Foster and his business partners were building their own company - Advisors Excel - during those early downtown revitalization attempts, so when Frye met with him in 2015, Foster saw momentum.

"I like real estate, I always kinda have, and it gave me the idea of, 'Maybe I'll start investing there,'" Foster said.

However, he admits he's not sure he envisioned the large structure stretching into the skies at the corner of 9th and S. Kansas Ave. The Cyrus Hotel is the largest of three projects Foster and his downtown development partners will open this year along S. Kansas Ave. The Pennant restaurant started serving in March; Iron Rail Brewing is slated to open in November; and the hotel launches in December.

The hotel is the project many have called the centerpiece of downtown's rebirth.
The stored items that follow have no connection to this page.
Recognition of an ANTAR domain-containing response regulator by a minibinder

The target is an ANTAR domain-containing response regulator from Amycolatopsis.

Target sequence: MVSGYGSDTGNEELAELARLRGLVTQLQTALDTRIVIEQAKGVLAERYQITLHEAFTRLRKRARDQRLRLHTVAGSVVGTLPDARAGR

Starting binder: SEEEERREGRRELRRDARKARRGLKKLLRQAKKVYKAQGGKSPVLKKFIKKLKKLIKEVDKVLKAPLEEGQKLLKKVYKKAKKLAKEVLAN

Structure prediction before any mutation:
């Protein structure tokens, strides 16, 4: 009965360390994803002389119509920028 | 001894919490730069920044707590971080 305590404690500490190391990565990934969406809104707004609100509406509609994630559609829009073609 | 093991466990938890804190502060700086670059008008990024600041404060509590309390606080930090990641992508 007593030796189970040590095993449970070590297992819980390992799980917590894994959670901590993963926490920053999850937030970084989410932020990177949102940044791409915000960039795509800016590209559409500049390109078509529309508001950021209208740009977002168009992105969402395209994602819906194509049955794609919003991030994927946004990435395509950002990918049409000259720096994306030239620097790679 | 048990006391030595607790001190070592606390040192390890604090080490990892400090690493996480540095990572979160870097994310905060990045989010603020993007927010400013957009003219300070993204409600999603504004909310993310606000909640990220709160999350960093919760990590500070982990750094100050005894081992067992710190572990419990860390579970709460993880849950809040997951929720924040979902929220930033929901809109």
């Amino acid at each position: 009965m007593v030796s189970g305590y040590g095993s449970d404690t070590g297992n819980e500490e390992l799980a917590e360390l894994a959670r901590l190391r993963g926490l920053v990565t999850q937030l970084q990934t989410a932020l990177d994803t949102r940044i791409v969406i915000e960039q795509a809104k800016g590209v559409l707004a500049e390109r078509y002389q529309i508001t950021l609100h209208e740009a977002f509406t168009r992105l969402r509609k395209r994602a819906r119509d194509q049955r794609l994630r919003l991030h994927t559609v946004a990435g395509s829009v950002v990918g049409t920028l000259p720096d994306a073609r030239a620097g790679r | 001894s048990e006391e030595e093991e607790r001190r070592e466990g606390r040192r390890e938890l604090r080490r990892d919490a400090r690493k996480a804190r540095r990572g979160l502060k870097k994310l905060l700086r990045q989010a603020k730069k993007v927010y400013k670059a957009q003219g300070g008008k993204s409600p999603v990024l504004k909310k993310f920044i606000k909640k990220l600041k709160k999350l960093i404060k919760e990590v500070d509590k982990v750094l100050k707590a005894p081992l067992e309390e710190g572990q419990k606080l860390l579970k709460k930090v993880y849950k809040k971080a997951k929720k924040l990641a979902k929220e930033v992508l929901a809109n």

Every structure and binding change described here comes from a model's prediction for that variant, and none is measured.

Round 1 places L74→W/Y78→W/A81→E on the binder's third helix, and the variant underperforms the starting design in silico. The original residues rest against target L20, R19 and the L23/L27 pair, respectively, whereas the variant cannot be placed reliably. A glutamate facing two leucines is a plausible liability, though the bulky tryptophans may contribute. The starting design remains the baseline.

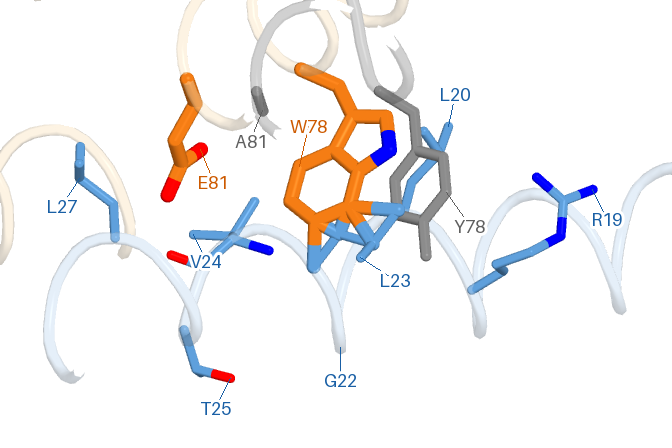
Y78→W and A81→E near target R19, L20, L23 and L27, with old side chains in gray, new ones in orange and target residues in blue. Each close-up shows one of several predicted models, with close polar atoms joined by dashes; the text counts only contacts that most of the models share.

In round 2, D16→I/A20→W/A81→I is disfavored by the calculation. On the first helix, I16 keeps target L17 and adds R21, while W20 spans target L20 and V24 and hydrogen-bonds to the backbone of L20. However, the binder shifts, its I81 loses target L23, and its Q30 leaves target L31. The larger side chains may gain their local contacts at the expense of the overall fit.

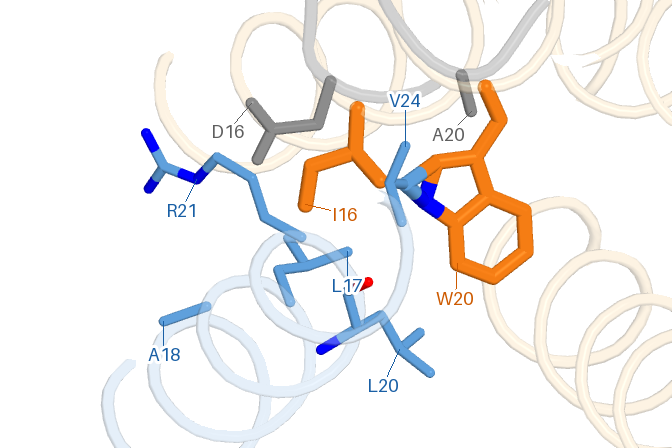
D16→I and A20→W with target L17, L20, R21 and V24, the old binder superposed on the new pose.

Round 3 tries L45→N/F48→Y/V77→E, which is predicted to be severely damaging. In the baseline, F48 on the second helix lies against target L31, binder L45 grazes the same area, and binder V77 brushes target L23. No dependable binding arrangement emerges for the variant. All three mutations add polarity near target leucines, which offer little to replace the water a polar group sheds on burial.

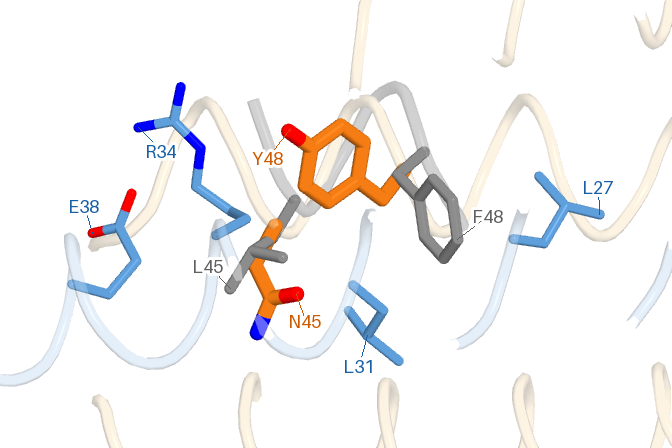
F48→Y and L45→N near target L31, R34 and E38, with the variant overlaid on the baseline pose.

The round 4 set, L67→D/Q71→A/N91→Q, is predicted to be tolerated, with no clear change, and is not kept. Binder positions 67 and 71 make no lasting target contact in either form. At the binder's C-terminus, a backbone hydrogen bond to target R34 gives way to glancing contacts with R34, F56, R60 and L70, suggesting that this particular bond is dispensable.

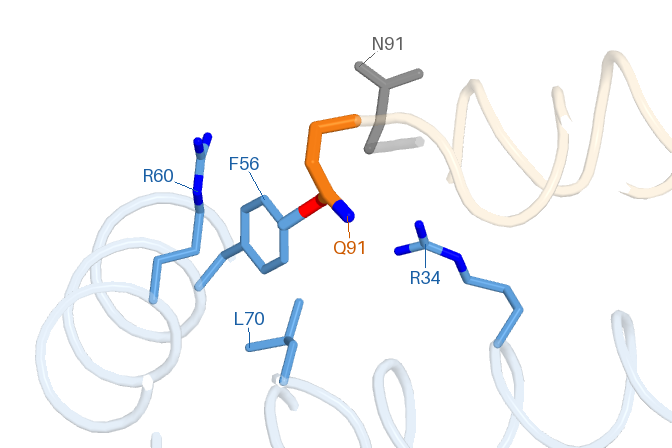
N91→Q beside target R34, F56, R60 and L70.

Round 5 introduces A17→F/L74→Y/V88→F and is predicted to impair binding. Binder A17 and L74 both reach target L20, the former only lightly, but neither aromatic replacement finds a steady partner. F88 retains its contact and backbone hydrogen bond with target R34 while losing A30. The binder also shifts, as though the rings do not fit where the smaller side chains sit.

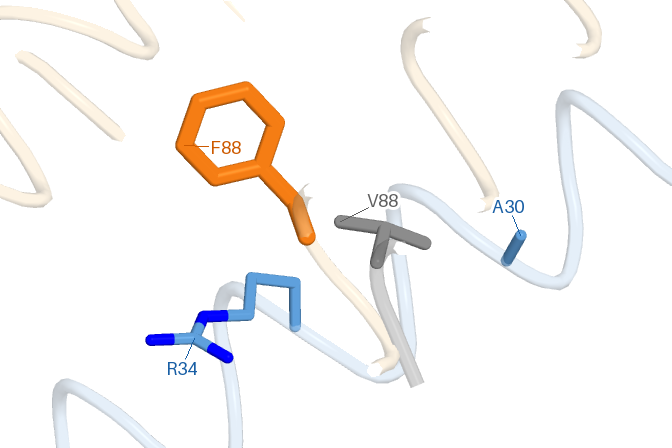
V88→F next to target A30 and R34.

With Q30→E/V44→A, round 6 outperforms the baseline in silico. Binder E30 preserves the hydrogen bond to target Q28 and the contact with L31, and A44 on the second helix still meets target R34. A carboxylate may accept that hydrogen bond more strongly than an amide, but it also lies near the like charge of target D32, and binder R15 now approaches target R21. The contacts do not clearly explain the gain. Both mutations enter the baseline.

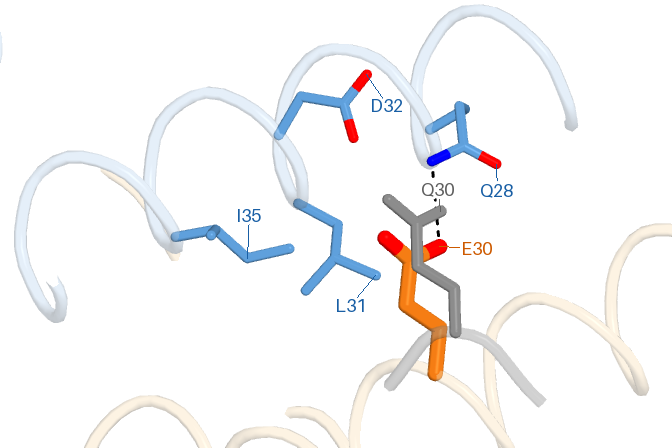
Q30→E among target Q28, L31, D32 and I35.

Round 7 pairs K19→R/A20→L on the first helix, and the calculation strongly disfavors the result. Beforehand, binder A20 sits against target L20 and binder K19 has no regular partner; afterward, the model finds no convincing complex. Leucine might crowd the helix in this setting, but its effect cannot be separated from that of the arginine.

"From day one, we said we want it to be an accelerator," Foster said. "It being referred to as the centerpiece - I guess we always thought of more of being the accelerator to have other things happen down here. With The Pennant being right here, I think if it's shown anything, it's that people do want to come downtown."

Perhaps selfishly for Foster, sparking downtown's revitalization also answers a concern he heard when recruiting younger workers for his growing company.

"When talking to them, the one thing they consistently come up with is these ideas around quality of life and quality of place," he said.

It took a bit longer than the 2000 master plan envisioned, but music and festivals are back downtown, with an event plaza in the works. Some vacant spaces remain, and riverfront plans remain early phases.

But Frye and Foster are excited for the next chapter.

"They all talk about what downtown Topeka used to be. I think it's got that potential again," Foster said.

Frye agrees. He says local leaders will begin work next year on a new downtown master plan, looking another 10 to 15 years down the road.

"The downtown represents a community's pride and prosperity - and we're going to have something that we're all very proud of," he said.